### INFORMATION GIVEN ###

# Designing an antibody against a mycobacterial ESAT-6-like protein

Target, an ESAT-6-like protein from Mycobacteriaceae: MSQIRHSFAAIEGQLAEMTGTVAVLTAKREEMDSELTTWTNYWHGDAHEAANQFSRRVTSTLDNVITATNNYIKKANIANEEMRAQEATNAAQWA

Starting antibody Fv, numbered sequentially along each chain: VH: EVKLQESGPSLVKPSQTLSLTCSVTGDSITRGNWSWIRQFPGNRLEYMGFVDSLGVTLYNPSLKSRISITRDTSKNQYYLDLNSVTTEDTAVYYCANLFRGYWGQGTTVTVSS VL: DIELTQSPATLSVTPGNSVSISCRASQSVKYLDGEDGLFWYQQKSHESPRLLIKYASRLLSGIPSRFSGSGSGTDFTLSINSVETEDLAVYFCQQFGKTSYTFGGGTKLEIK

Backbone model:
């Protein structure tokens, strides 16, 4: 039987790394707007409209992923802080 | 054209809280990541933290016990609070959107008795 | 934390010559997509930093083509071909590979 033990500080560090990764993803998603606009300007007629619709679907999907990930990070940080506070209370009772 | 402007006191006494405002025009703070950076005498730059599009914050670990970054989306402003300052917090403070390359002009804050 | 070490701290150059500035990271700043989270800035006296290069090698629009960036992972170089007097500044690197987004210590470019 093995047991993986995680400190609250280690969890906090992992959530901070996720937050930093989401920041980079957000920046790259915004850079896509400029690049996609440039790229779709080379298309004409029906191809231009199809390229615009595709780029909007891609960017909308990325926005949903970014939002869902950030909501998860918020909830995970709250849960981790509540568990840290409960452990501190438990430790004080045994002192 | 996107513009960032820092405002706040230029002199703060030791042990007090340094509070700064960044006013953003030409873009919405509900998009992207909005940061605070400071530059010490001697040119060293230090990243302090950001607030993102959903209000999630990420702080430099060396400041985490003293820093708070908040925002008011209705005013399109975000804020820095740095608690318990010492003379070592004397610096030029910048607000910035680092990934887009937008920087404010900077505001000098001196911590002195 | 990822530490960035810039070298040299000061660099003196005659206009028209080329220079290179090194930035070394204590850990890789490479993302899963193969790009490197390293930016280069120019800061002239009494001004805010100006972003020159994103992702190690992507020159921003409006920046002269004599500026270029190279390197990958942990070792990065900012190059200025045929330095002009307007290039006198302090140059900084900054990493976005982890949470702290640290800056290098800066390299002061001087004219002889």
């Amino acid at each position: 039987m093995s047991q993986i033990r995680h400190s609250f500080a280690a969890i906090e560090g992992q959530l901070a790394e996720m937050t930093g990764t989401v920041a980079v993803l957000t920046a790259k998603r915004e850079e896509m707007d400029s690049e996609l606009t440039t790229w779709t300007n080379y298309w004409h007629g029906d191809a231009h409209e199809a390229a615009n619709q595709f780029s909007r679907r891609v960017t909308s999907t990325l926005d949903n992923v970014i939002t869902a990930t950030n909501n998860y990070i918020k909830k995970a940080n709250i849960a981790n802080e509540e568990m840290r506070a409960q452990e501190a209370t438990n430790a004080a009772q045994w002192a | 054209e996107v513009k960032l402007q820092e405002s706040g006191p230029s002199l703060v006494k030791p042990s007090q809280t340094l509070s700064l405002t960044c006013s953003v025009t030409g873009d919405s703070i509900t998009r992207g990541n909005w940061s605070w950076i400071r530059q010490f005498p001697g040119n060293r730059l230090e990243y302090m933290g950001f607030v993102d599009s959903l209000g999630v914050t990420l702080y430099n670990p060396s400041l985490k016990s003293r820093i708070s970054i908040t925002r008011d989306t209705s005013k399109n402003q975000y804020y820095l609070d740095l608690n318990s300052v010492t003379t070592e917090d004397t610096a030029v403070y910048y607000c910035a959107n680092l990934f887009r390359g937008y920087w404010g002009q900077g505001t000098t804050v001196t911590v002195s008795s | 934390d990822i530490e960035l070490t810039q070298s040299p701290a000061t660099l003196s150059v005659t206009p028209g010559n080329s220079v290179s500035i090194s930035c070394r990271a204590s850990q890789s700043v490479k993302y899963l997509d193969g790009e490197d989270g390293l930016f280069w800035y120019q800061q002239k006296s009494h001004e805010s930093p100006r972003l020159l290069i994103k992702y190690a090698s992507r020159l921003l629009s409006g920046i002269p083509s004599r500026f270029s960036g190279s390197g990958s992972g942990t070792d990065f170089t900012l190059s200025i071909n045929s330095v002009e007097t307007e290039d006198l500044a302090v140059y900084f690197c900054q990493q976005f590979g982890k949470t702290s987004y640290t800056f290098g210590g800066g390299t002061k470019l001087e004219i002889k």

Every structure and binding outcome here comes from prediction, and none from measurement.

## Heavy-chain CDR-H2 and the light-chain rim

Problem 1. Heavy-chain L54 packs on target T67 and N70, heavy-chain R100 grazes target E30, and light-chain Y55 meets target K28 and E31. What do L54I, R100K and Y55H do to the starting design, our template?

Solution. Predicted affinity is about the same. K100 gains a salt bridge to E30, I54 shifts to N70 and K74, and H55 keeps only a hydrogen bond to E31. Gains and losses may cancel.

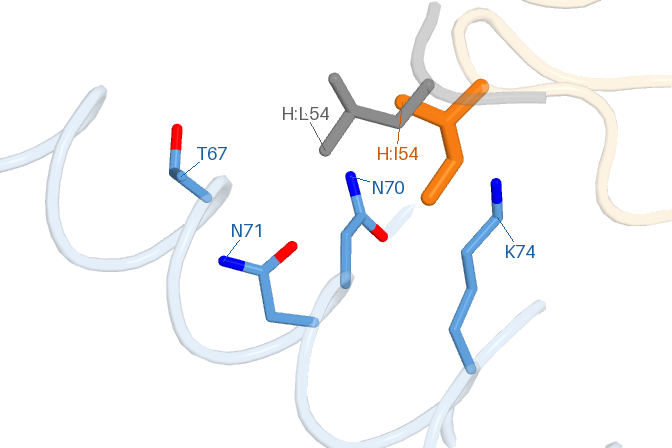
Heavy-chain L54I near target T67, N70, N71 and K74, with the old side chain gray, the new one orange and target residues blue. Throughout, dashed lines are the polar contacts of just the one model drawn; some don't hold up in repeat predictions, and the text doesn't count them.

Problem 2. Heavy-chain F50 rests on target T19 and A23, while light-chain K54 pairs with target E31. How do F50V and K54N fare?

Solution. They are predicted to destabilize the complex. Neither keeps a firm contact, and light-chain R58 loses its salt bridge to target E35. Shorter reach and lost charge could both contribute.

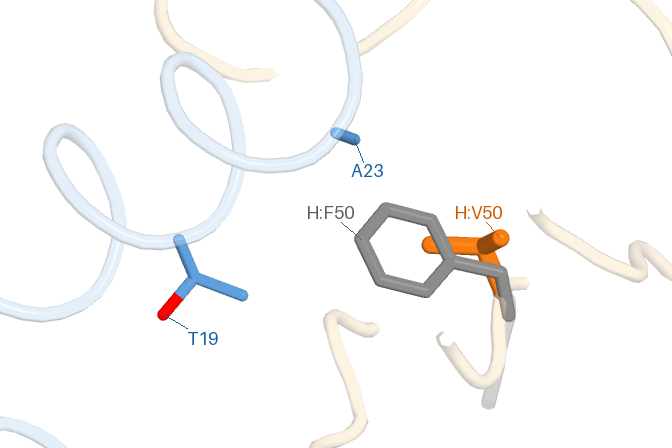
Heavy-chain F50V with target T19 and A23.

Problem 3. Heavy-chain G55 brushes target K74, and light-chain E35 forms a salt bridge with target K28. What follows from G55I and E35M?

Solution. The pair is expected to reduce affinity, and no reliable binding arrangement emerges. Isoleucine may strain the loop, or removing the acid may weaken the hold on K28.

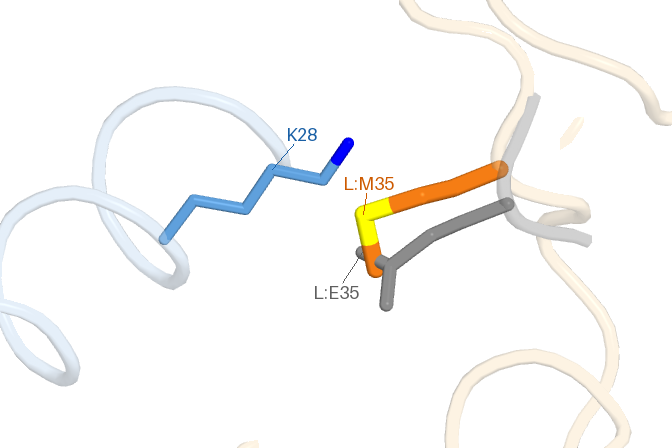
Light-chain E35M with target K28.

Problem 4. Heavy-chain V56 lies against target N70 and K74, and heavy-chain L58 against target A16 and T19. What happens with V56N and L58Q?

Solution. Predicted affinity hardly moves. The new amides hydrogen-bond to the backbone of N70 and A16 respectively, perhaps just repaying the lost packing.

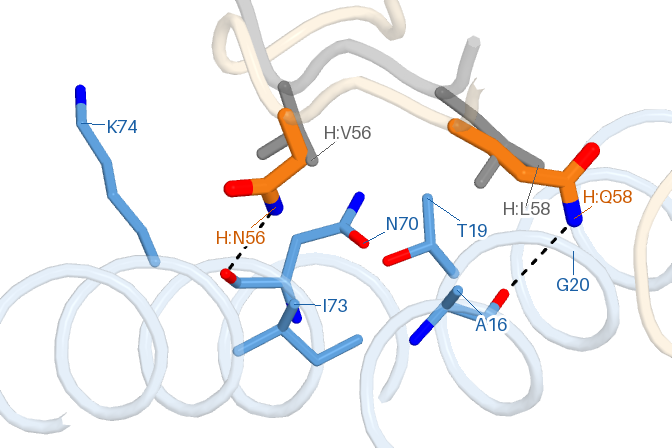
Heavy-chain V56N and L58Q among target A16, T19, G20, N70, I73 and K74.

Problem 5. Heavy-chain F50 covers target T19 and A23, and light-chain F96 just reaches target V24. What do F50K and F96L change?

###

### EXERCISE DESCRIPTION
Set down, word for word, the full listing above, and carry over no pictures.

### REPLY
# Designing an antibody against a mycobacterial ESAT-6-like protein

Target, an ESAT-6-like protein from Mycobacteriaceae: MSQIRHSFAAIEGQLAEMTGTVAVLTAKREEMDSELTTWTNYWHGDAHEAANQFSRRVTSTLDNVITATNNYIKKANIANEEMRAQEATNAAQWA

Starting antibody Fv, numbered sequentially along each chain: VH: EVKLQESGPSLVKPSQTLSLTCSVTGDSITRGNWSWIRQFPGNRLEYMGFVDSLGVTLYNPSLKSRISITRDTSKNQYYLDLNSVTTEDTAVYYCANLFRGYWGQGTTVTVSS VL: DIELTQSPATLSVTPGNSVSISCRASQSVKYLDGEDGLFWYQQKSHESPRLLIKYASRLLSGIPSRFSGSGSGTDFTLSINSVETEDLAVYFCQQFGKTSYTFGGGTKLEIK

Backbone model:
């Protein structure tokens, strides 16, 4: 039987790394707007409209992923802080 | 054209809280990541933290016990609070959107008795 | 934390010559997509930093083509071909590979 033990500080560090990764993803998603606009300007007629619709679907999907990930990070940080506070209370009772 | 402007006191006494405002025009703070950076005498730059599009914050670990970054989306402003300052917090403070390359002009804050 | 070490701290150059500035990271700043989270800035006296290069090698629009960036992972170089007097500044690197987004210590470019 093995047991993986995680400190609250280690969890906090992992959530901070996720937050930093989401920041980079957000920046790259915004850079896509400029690049996609440039790229779709080379298309004409029906191809231009199809390229615009595709780029909007891609960017909308990325926005949903970014939002869902950030909501998860918020909830995970709250849960981790509540568990840290409960452990501190438990430790004080045994002192 | 996107513009960032820092405002706040230029002199703060030791042990007090340094509070700064960044006013953003030409873009919405509900998009992207909005940061605070400071530059010490001697040119060293230090990243302090950001607030993102959903209000999630990420702080430099060396400041985490003293820093708070908040925002008011209705005013399109975000804020820095740095608690318990010492003379070592004397610096030029910048607000910035680092990934887009937008920087404010900077505001000098001196911590002195 | 990822530490960035810039070298040299000061660099003196005659206009028209080329220079290179090194930035070394204590850990890789490479993302899963193969790009490197390293930016280069120019800061002239009494001004805010100006972003020159994103992702190690992507020159921003409006920046002269004599500026270029190279390197990958942990070792990065900012190059200025045929330095002009307007290039006198302090140059900084900054990493976005982890949470702290640290800056290098800066390299002061001087004219002889």
């Amino acid at each position: 039987m093995s047991q993986i033990r995680h400190s609250f500080a280690a969890i906090e560090g992992q959530l901070a790394e996720m937050t930093g990764t989401v920041a980079v993803l957000t920046a790259k998603r915004e850079e896509m707007d400029s690049e996609l606009t440039t790229w779709t300007n080379y298309w004409h007629g029906d191809a231009h409209e199809a390229a615009n619709q595709f780029s909007r679907r891609v960017t909308s999907t990325l926005d949903n992923v970014i939002t869902a990930t950030n909501n998860y990070i918020k909830k995970a940080n709250i849960a981790n802080e509540e568990m840290r506070a409960q452990e501190a209370t438990n430790a004080a009772q045994w002192a | 054209e996107v513009k960032l402007q820092e405002s706040g006191p230029s002199l703060v006494k030791p042990s007090q809280t340094l509070s700064l405002t960044c006013s953003v025009t030409g873009d919405s703070i509900t998009r992207g990541n909005w940061s605070w950076i400071r530059q010490f005498p001697g040119n060293r730059l230090e990243y302090m933290g950001f607030v993102d599009s959903l209000g999630v914050t990420l702080y430099n670990p060396s400041l985490k016990s003293r820093i708070s970054i908040t925002r008011d989306t209705s005013k399109n402003q975000y804020y820095l609070d740095l608690n318990s300052v010492t003379t070592e917090d004397t610096a030029v403070y910048y607000c910035a959107n680092l990934f887009r390359g937008y920087w404010g002009q900077g505001t000098t804050v001196t911590v002195s008795s | 934390d990822i530490e960035l070490t810039q070298s040299p701290a000061t660099l003196s150059v005659t206009p028209g010559n080329s220079v290179s500035i090194s930035c070394r990271a204590s850990q890789s700043v490479k993302y899963l997509d193969g790009e490197d989270g390293l930016f280069w800035y120019q800061q002239k006296s009494h001004e805010s930093p100006r972003l020159l290069i994103k992702y190690a090698s992507r020159l921003l629009s409006g920046i002269p083509s004599r500026f270029s960036g190279s390197g990958s992972g942990t070792d990065f170089t900012l190059s200025i071909n045929s330095v002009e007097t307007e290039d006198l500044a302090v140059y900084f690197c900054q990493q976005f590979g982890k949470t702290s987004y640290t800056f290098g210590g800066g390299t002061k470019l001087e004219i002889k």

Every structure and binding outcome here comes from prediction, and none from measurement.

## Heavy-chain CDR-H2 and the light-chain rim

Problem 1. Heavy-chain L54 packs on target T67 and N70, heavy-chain R100 grazes target E30, and light-chain Y55 meets target K28 and E31. What do L54I, R100K and Y55H do to the starting design, our template?

Solution. Predicted affinity is about the same. K100 gains a salt bridge to E30, I54 shifts to N70 and K74, and H55 keeps only a hydrogen bond to E31. Gains and losses may cancel.

Heavy-chain L54I near target T67, N70, N71 and K74, with the old side chain gray, the new one orange and target residues blue. Throughout, dashed lines are the polar contacts of just the one model drawn; some don't hold up in repeat predictions, and the text doesn't count them.

Problem 2. Heavy-chain F50 rests on target T19 and A23, while light-chain K54 pairs with target E31. How do F50V and K54N fare?

Solution. They are predicted to destabilize the complex. Neither keeps a firm contact, and light-chain R58 loses its salt bridge to target E35. Shorter reach and lost charge could both contribute.

Heavy-chain F50V with target T19 and A23.

Problem 3. Heavy-chain G55 brushes target K74, and light-chain E35 forms a salt bridge with target K28. What follows from G55I and E35M?

Solution. The pair is expected to reduce affinity, and no reliable binding arrangement emerges. Isoleucine may strain the loop, or removing the acid may weaken the hold on K28.

Light-chain E35M with target K28.

Problem 4. Heavy-chain V56 lies against target N70 and K74, and heavy-chain L58 against target A16 and T19. What happens with V56N and L58Q?

Solution. Predicted affinity hardly moves. The new amides hydrogen-bond to the backbone of N70 and A16 respectively, perhaps just repaying the lost packing.

Heavy-chain V56N and L58Q among target A16, T19, G20, N70, I73 and K74.

Problem 5. Heavy-chain F50 covers target T19 and A23, and light-chain F96 just reaches target V24. What do F50K and F96L change?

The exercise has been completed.